BEGIN PROVIDED RECORDS

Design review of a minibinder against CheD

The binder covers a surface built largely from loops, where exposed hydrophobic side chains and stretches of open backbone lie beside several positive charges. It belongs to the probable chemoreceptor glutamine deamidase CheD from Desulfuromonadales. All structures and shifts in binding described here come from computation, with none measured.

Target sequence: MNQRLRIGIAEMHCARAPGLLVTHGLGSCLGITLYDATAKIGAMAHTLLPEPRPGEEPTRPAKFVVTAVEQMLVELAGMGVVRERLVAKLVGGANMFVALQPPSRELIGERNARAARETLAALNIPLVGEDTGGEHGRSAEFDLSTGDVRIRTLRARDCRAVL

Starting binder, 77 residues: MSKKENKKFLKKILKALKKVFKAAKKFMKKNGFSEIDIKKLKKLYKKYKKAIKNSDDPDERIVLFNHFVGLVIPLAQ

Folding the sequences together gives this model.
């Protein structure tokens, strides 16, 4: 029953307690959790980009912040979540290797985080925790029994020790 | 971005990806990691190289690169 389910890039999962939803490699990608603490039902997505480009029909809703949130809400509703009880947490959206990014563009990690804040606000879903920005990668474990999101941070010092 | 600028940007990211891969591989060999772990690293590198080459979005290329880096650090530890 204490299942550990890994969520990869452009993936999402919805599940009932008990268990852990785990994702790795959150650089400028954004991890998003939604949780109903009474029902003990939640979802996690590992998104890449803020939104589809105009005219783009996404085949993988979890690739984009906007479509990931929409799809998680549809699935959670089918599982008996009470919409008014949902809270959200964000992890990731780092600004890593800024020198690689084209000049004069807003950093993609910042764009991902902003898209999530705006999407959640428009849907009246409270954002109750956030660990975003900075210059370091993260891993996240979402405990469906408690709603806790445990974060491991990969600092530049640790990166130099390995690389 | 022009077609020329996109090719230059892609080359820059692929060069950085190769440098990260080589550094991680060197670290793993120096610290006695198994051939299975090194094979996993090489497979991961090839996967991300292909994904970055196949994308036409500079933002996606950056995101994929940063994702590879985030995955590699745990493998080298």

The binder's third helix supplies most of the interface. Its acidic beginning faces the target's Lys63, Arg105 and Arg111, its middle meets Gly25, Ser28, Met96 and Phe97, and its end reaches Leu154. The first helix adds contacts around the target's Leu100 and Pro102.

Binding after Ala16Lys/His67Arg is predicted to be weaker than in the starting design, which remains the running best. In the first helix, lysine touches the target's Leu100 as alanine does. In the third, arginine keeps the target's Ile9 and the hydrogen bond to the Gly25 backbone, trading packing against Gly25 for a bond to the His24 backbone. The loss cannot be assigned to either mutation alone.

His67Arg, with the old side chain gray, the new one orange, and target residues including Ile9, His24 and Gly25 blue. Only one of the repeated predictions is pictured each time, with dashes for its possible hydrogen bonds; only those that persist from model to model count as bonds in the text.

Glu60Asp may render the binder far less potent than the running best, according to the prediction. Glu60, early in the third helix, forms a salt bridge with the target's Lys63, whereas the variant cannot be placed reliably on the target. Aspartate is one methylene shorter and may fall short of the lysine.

END PROVIDED RECORDS

[EXERCISE REQUIREMENTS]: Go through the entries above and reproduce each one exactly.

[REPLY]:
Design review of a minibinder against CheD

The binder covers a surface built largely from loops, where exposed hydrophobic side chains and stretches of open backbone lie beside several positive charges. It belongs to the probable chemoreceptor glutamine deamidase CheD from Desulfuromonadales. All structures and shifts in binding described here come from computation, with none measured.

Target sequence: MNQRLRIGIAEMHCARAPGLLVTHGLGSCLGITLYDATAKIGAMAHTLLPEPRPGEEPTRPAKFVVTAVEQMLVELAGMGVVRERLVAKLVGGANMFVALQPPSRELIGERNARAARETLAALNIPLVGEDTGGEHGRSAEFDLSTGDVRIRTLRARDCRAVL

Starting binder, 77 residues: MSKKENKKFLKKILKALKKVFKAAKKFMKKNGFSEIDIKKLKKLYKKYKKAIKNSDDPDERIVLFNHFVGLVIPLAQ

Folding the sequences together gives this model.
């Protein structure tokens, strides 16, 4: 029953307690959790980009912040979540290797985080925790029994020790 | 971005990806990691190289690169 389910890039999962939803490699990608603490039902997505480009029909809703949130809400509703009880947490959206990014563009990690804040606000879903920005990668474990999101941070010092 | 600028940007990211891969591989060999772990690293590198080459979005290329880096650090530890 204490299942550990890994969520990869452009993936999402919805599940009932008990268990852990785990994702790795959150650089400028954004991890998003939604949780109903009474029902003990939640979802996690590992998104890449803020939104589809105009005219783009996404085949993988979890690739984009906007479509990931929409799809998680549809699935959670089918599982008996009470919409008014949902809270959200964000992890990731780092600004890593800024020198690689084209000049004069807003950093993609910042764009991902902003898209999530705006999407959640428009849907009246409270954002109750956030660990975003900075210059370091993260891993996240979402405990469906408690709603806790445990974060491991990969600092530049640790990166130099390995690389 | 022009077609020329996109090719230059892609080359820059692929060069950085190769440098990260080589550094991680060197670290793993120096610290006695198994051939299975090194094979996993090489497979991961090839996967991300292909994904970055196949994308036409500079933002996606950056995101994929940063994702590879985030995955590699745990493998080298």

The binder's third helix supplies most of the interface. Its acidic beginning faces the target's Lys63, Arg105 and Arg111, its middle meets Gly25, Ser28, Met96 and Phe97, and its end reaches Leu154. The first helix adds contacts around the target's Leu100 and Pro102.

Binding after Ala16Lys/His67Arg is predicted to be weaker than in the starting design, which remains the running best. In the first helix, lysine touches the target's Leu100 as alanine does. In the third, arginine keeps the target's Ile9 and the hydrogen bond to the Gly25 backbone, trading packing against Gly25 for a bond to the His24 backbone. The loss cannot be assigned to either mutation alone.

His67Arg, with the old side chain gray, the new one orange, and target residues including Ile9, His24 and Gly25 blue. Only one of the repeated predictions is pictured each time, with dashes for its possible hydrogen bonds; only those that persist from model to model count as bonds in the text.

Glu60Asp may render the binder far less potent than the running best, according to the prediction. Glu60, early in the third helix, forms a salt bridge with the target's Lys63, whereas the variant cannot be placed reliably on the target. Aspartate is one methylene shorter and may fall short of the lysine.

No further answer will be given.